**Input data:**
• • •

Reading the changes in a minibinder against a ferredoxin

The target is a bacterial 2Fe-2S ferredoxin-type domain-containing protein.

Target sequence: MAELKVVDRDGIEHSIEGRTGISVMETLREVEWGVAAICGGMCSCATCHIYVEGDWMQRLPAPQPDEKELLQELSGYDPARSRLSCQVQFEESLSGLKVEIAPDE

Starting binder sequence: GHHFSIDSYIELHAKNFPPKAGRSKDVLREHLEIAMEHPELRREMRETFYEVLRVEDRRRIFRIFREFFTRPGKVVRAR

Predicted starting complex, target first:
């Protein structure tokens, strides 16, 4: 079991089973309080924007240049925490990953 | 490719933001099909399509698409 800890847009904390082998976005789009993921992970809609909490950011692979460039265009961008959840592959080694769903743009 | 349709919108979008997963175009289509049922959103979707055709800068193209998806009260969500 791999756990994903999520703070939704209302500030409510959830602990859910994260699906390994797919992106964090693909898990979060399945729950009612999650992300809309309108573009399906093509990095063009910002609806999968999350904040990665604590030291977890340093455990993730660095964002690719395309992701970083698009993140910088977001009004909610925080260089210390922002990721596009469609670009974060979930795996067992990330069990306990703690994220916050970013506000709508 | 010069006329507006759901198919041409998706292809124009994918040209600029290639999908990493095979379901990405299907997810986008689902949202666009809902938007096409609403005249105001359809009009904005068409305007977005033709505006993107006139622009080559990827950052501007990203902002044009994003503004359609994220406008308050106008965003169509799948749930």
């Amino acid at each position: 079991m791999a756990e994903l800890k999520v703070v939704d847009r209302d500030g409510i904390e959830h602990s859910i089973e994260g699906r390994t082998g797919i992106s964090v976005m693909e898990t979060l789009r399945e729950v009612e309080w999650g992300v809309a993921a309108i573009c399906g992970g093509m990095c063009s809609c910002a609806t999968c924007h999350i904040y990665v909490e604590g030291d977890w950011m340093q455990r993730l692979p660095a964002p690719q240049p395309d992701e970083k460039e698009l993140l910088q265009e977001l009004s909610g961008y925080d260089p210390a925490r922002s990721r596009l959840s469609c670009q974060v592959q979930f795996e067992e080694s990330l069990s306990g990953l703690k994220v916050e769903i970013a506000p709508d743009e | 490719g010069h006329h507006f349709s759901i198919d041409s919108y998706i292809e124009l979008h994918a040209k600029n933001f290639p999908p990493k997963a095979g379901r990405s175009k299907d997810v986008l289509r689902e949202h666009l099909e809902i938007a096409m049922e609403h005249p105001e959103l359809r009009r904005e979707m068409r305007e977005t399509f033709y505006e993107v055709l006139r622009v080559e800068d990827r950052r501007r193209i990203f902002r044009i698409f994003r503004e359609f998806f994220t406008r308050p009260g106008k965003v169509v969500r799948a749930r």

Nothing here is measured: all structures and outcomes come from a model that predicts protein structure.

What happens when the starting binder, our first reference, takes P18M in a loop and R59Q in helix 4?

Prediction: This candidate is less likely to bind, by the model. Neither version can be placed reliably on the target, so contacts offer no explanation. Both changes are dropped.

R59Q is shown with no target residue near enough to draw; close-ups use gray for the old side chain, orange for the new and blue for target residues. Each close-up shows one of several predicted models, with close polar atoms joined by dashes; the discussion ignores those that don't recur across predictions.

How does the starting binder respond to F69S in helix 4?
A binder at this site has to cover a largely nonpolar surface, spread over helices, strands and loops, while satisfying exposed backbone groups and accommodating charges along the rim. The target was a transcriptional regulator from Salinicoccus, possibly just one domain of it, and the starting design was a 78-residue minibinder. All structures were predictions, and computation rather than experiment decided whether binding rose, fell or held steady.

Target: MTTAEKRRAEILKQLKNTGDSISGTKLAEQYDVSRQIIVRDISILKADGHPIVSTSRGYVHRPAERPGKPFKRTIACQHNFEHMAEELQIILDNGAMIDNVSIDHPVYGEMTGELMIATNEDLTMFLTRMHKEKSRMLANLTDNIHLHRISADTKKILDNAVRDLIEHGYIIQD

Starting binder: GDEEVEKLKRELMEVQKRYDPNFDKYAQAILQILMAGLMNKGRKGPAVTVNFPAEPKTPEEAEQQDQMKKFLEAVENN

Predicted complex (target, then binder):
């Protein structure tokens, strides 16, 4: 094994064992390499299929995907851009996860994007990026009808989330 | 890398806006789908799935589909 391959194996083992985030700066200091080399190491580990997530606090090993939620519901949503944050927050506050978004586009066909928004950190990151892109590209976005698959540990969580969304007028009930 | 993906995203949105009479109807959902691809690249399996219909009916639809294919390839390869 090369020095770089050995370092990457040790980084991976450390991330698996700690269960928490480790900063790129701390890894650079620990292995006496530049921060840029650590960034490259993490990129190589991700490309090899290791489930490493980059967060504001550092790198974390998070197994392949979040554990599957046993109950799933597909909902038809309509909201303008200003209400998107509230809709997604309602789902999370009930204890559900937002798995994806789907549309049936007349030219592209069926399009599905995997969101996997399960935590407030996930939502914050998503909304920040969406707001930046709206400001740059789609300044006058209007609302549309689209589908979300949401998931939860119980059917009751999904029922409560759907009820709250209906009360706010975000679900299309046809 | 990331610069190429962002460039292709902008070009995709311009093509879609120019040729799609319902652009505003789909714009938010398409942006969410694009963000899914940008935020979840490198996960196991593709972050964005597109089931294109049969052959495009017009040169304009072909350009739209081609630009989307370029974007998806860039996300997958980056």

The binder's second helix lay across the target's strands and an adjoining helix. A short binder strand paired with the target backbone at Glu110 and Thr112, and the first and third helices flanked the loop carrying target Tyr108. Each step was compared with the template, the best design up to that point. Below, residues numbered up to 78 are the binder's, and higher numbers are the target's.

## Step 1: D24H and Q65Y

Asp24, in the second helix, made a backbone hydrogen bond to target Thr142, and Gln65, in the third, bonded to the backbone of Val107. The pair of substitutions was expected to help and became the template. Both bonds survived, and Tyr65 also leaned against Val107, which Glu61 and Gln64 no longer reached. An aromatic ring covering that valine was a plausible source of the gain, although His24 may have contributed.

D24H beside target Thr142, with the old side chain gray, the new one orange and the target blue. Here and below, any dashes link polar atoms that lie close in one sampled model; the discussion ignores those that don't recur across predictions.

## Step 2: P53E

• • •

**What you have to do:** In the listing above, find each line with the word "ignores" and copy it.

**Task result:**
R59Q is shown with no target residue near enough to draw; close-ups use gray for the old side chain, orange for the new and blue for target residues. Each close-up shows one of several predicted models, with close polar atoms joined by dashes; the discussion ignores those that don't recur across predictions.
D24H beside target Thr142, with the old side chain gray, the new one orange and the target blue. Here and below, any dashes link polar atoms that lie close in one sampled model; the discussion ignores those that don't recur across predictions.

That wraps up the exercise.